Exercise description: Word for word, repeat all the entries below, but without the pictures.

Input data:
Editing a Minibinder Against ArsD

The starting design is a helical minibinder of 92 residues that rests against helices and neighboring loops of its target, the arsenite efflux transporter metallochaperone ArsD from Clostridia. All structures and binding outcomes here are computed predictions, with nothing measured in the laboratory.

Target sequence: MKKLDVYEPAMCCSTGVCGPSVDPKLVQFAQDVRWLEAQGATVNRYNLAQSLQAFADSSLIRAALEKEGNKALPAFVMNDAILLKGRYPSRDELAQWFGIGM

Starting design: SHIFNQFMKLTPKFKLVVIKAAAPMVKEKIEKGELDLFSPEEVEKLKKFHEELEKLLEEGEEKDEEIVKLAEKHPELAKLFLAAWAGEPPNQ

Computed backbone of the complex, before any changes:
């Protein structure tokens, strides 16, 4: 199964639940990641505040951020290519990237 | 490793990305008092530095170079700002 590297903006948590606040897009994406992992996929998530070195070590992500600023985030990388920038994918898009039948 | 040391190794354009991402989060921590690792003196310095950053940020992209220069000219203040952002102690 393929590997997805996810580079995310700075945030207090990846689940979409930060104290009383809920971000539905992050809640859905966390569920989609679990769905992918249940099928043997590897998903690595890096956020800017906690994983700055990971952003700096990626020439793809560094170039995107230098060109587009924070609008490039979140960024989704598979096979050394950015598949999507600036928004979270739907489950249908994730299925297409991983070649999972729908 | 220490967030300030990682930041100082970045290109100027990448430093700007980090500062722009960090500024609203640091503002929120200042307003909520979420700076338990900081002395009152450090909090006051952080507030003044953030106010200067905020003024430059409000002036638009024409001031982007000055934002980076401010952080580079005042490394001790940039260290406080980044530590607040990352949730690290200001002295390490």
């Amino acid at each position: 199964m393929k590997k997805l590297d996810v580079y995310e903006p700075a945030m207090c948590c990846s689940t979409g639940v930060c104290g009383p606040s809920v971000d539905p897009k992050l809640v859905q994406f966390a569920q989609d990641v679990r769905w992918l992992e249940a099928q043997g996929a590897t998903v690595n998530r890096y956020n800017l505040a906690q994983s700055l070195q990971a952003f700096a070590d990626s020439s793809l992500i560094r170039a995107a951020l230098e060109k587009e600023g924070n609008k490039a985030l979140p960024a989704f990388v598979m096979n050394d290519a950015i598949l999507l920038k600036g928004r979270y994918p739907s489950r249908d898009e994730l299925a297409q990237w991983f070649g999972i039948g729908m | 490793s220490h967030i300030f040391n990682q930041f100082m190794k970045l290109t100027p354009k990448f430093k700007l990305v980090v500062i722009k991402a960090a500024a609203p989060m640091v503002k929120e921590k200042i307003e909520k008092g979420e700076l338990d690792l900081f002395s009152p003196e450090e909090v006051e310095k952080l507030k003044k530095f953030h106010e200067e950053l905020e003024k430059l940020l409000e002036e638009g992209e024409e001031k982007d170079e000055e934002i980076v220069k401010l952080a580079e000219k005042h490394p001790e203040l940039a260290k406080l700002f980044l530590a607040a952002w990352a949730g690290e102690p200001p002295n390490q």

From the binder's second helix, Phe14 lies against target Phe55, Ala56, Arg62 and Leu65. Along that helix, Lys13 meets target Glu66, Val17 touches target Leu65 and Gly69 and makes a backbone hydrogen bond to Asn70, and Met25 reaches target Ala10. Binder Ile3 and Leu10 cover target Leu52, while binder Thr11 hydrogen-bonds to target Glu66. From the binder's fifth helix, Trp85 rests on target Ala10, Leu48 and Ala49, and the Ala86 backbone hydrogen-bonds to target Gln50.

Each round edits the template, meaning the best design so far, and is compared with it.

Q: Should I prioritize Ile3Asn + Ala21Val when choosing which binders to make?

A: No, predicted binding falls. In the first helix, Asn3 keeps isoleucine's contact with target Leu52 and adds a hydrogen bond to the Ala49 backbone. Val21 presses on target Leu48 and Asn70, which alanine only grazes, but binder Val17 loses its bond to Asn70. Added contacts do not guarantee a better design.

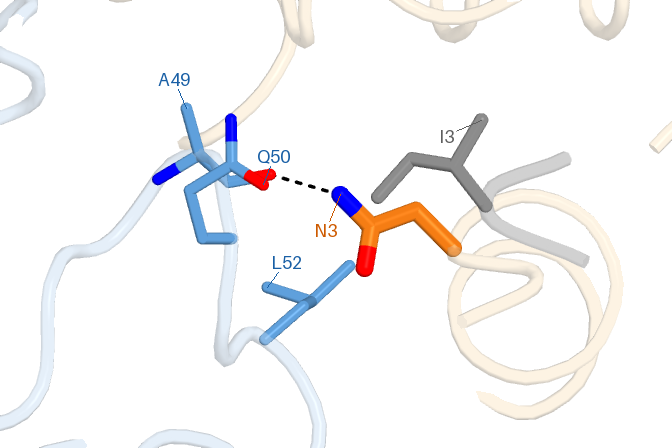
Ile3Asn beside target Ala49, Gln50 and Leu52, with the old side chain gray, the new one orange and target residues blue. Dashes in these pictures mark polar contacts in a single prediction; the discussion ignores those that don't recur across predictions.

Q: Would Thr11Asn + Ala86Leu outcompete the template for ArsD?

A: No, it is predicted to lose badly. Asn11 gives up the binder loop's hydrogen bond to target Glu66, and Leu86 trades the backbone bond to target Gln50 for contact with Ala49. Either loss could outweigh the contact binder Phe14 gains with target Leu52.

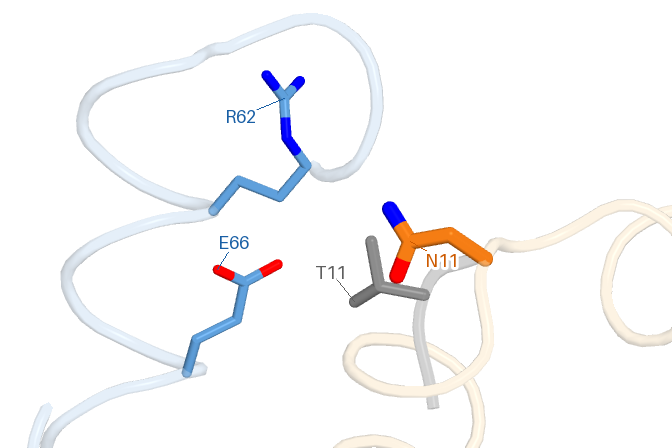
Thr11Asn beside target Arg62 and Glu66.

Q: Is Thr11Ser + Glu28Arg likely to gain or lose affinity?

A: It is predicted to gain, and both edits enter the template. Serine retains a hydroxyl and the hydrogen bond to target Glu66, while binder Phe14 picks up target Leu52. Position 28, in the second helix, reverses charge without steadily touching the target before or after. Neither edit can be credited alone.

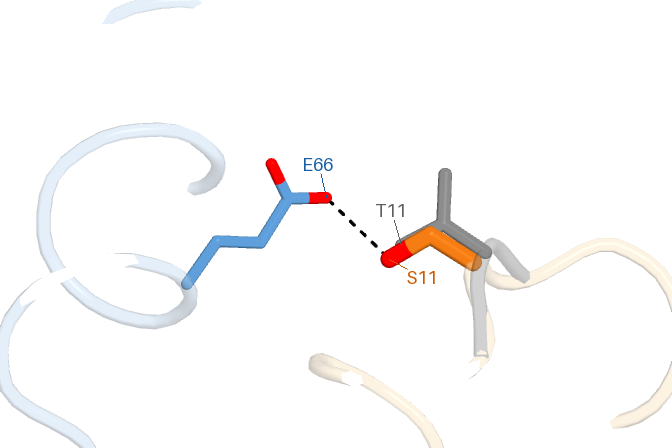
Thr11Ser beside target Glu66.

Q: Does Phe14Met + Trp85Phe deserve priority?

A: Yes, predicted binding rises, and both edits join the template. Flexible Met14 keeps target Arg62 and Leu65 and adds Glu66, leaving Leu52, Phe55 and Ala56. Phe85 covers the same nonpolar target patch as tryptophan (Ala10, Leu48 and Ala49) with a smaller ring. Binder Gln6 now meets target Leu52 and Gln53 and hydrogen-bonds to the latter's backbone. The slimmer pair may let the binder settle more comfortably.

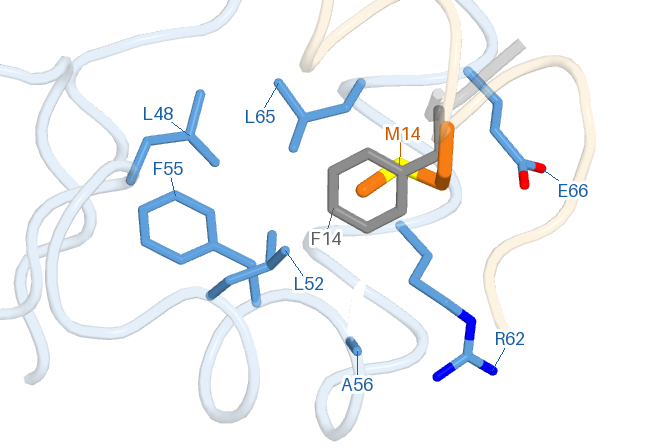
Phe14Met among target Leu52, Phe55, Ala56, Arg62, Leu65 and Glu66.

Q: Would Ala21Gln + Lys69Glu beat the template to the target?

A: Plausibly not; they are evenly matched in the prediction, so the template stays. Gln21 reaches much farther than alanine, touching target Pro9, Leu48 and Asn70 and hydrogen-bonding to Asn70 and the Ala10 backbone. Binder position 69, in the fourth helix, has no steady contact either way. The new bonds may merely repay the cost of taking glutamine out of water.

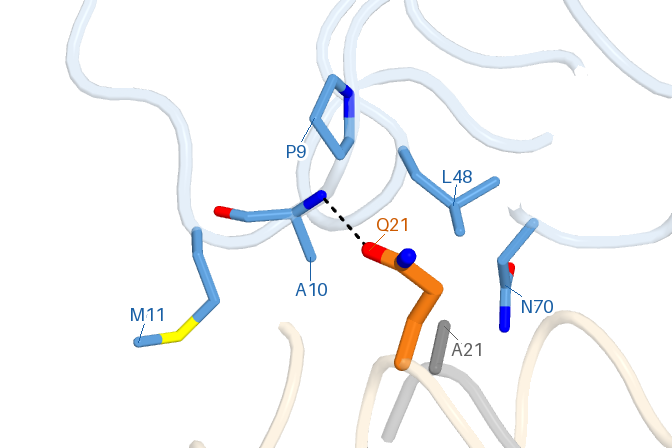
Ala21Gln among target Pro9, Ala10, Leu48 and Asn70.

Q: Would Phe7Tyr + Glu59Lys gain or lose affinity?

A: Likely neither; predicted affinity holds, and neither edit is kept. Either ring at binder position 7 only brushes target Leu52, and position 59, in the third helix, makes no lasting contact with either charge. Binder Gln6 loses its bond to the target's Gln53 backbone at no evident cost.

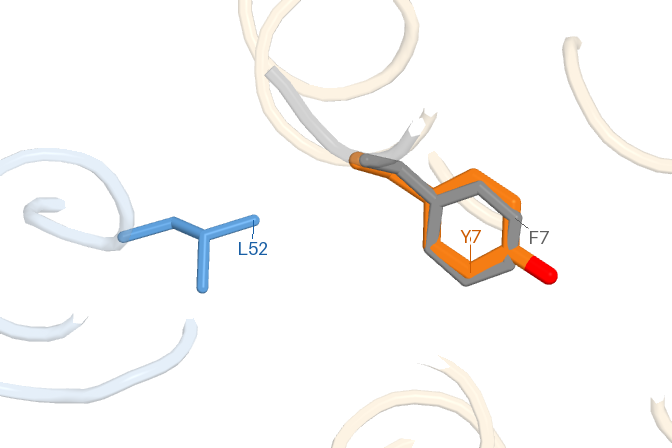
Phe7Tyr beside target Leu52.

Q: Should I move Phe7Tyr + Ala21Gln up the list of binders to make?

Result for this task:
Editing a Minibinder Against ArsD

The starting design is a helical minibinder of 92 residues that rests against helices and neighboring loops of its target, the arsenite efflux transporter metallochaperone ArsD from Clostridia. All structures and binding outcomes here are computed predictions, with nothing measured in the laboratory.

Target sequence: MKKLDVYEPAMCCSTGVCGPSVDPKLVQFAQDVRWLEAQGATVNRYNLAQSLQAFADSSLIRAALEKEGNKALPAFVMNDAILLKGRYPSRDELAQWFGIGM

Starting design: SHIFNQFMKLTPKFKLVVIKAAAPMVKEKIEKGELDLFSPEEVEKLKKFHEELEKLLEEGEEKDEEIVKLAEKHPELAKLFLAAWAGEPPNQ

Computed backbone of the complex, before any changes:
């Protein structure tokens, strides 16, 4: 199964639940990641505040951020290519990237 | 490793990305008092530095170079700002 590297903006948590606040897009994406992992996929998530070195070590992500600023985030990388920038994918898009039948 | 040391190794354009991402989060921590690792003196310095950053940020992209220069000219203040952002102690 393929590997997805996810580079995310700075945030207090990846689940979409930060104290009383809920971000539905992050809640859905966390569920989609679990769905992918249940099928043997590897998903690595890096956020800017906690994983700055990971952003700096990626020439793809560094170039995107230098060109587009924070609008490039979140960024989704598979096979050394950015598949999507600036928004979270739907489950249908994730299925297409991983070649999972729908 | 220490967030300030990682930041100082970045290109100027990448430093700007980090500062722009960090500024609203640091503002929120200042307003909520979420700076338990900081002395009152450090909090006051952080507030003044953030106010200067905020003024430059409000002036638009024409001031982007000055934002980076401010952080580079005042490394001790940039260290406080980044530590607040990352949730690290200001002295390490």
């Amino acid at each position: 199964m393929k590997k997805l590297d996810v580079y995310e903006p700075a945030m207090c948590c990846s689940t979409g639940v930060c104290g009383p606040s809920v971000d539905p897009k992050l809640v859905q994406f966390a569920q989609d990641v679990r769905w992918l992992e249940a099928q043997g996929a590897t998903v690595n998530r890096y956020n800017l505040a906690q994983s700055l070195q990971a952003f700096a070590d990626s020439s793809l992500i560094r170039a995107a951020l230098e060109k587009e600023g924070n609008k490039a985030l979140p960024a989704f990388v598979m096979n050394d290519a950015i598949l999507l920038k600036g928004r979270y994918p739907s489950r249908d898009e994730l299925a297409q990237w991983f070649g999972i039948g729908m | 490793s220490h967030i300030f040391n990682q930041f100082m190794k970045l290109t100027p354009k990448f430093k700007l990305v980090v500062i722009k991402a960090a500024a609203p989060m640091v503002k929120e921590k200042i307003e909520k008092g979420e700076l338990d690792l900081f002395s009152p003196e450090e909090v006051e310095k952080l507030k003044k530095f953030h106010e200067e950053l905020e003024k430059l940020l409000e002036e638009g992209e024409e001031k982007d170079e000055e934002i980076v220069k401010l952080a580079e000219k005042h490394p001790e203040l940039a260290k406080l700002f980044l530590a607040a952002w990352a949730g690290e102690p200001p002295n390490q």

From the binder's second helix, Phe14 lies against target Phe55, Ala56, Arg62 and Leu65. Along that helix, Lys13 meets target Glu66, Val17 touches target Leu65 and Gly69 and makes a backbone hydrogen bond to Asn70, and Met25 reaches target Ala10. Binder Ile3 and Leu10 cover target Leu52, while binder Thr11 hydrogen-bonds to target Glu66. From the binder's fifth helix, Trp85 rests on target Ala10, Leu48 and Ala49, and the Ala86 backbone hydrogen-bonds to target Gln50.

Each round edits the template, meaning the best design so far, and is compared with it.

Q: Should I prioritize Ile3Asn + Ala21Val when choosing which binders to make?

A: No, predicted binding falls. In the first helix, Asn3 keeps isoleucine's contact with target Leu52 and adds a hydrogen bond to the Ala49 backbone. Val21 presses on target Leu48 and Asn70, which alanine only grazes, but binder Val17 loses its bond to Asn70. Added contacts do not guarantee a better design.

Ile3Asn beside target Ala49, Gln50 and Leu52, with the old side chain gray, the new one orange and target residues blue. Dashes in these pictures mark polar contacts in a single prediction; the discussion ignores those that don't recur across predictions.

Q: Would Thr11Asn + Ala86Leu outcompete the template for ArsD?

A: No, it is predicted to lose badly. Asn11 gives up the binder loop's hydrogen bond to target Glu66, and Leu86 trades the backbone bond to target Gln50 for contact with Ala49. Either loss could outweigh the contact binder Phe14 gains with target Leu52.

Thr11Asn beside target Arg62 and Glu66.

Q: Is Thr11Ser + Glu28Arg likely to gain or lose affinity?

A: It is predicted to gain, and both edits enter the template. Serine retains a hydroxyl and the hydrogen bond to target Glu66, while binder Phe14 picks up target Leu52. Position 28, in the second helix, reverses charge without steadily touching the target before or after. Neither edit can be credited alone.

Thr11Ser beside target Glu66.

Q: Does Phe14Met + Trp85Phe deserve priority?

A: Yes, predicted binding rises, and both edits join the template. Flexible Met14 keeps target Arg62 and Leu65 and adds Glu66, leaving Leu52, Phe55 and Ala56. Phe85 covers the same nonpolar target patch as tryptophan (Ala10, Leu48 and Ala49) with a smaller ring. Binder Gln6 now meets target Leu52 and Gln53 and hydrogen-bonds to the latter's backbone. The slimmer pair may let the binder settle more comfortably.

Phe14Met among target Leu52, Phe55, Ala56, Arg62, Leu65 and Glu66.

Q: Would Ala21Gln + Lys69Glu beat the template to the target?

A: Plausibly not; they are evenly matched in the prediction, so the template stays. Gln21 reaches much farther than alanine, touching target Pro9, Leu48 and Asn70 and hydrogen-bonding to Asn70 and the Ala10 backbone. Binder position 69, in the fourth helix, has no steady contact either way. The new bonds may merely repay the cost of taking glutamine out of water.

Ala21Gln among target Pro9, Ala10, Leu48 and Asn70.

Q: Would Phe7Tyr + Glu59Lys gain or lose affinity?

A: Likely neither; predicted affinity holds, and neither edit is kept. Either ring at binder position 7 only brushes target Leu52, and position 59, in the third helix, makes no lasting contact with either charge. Binder Gln6 loses its bond to the target's Gln53 backbone at no evident cost.

Phe7Tyr beside target Leu52.

Q: Should I move Phe7Tyr + Ala21Gln up the list of binders to make?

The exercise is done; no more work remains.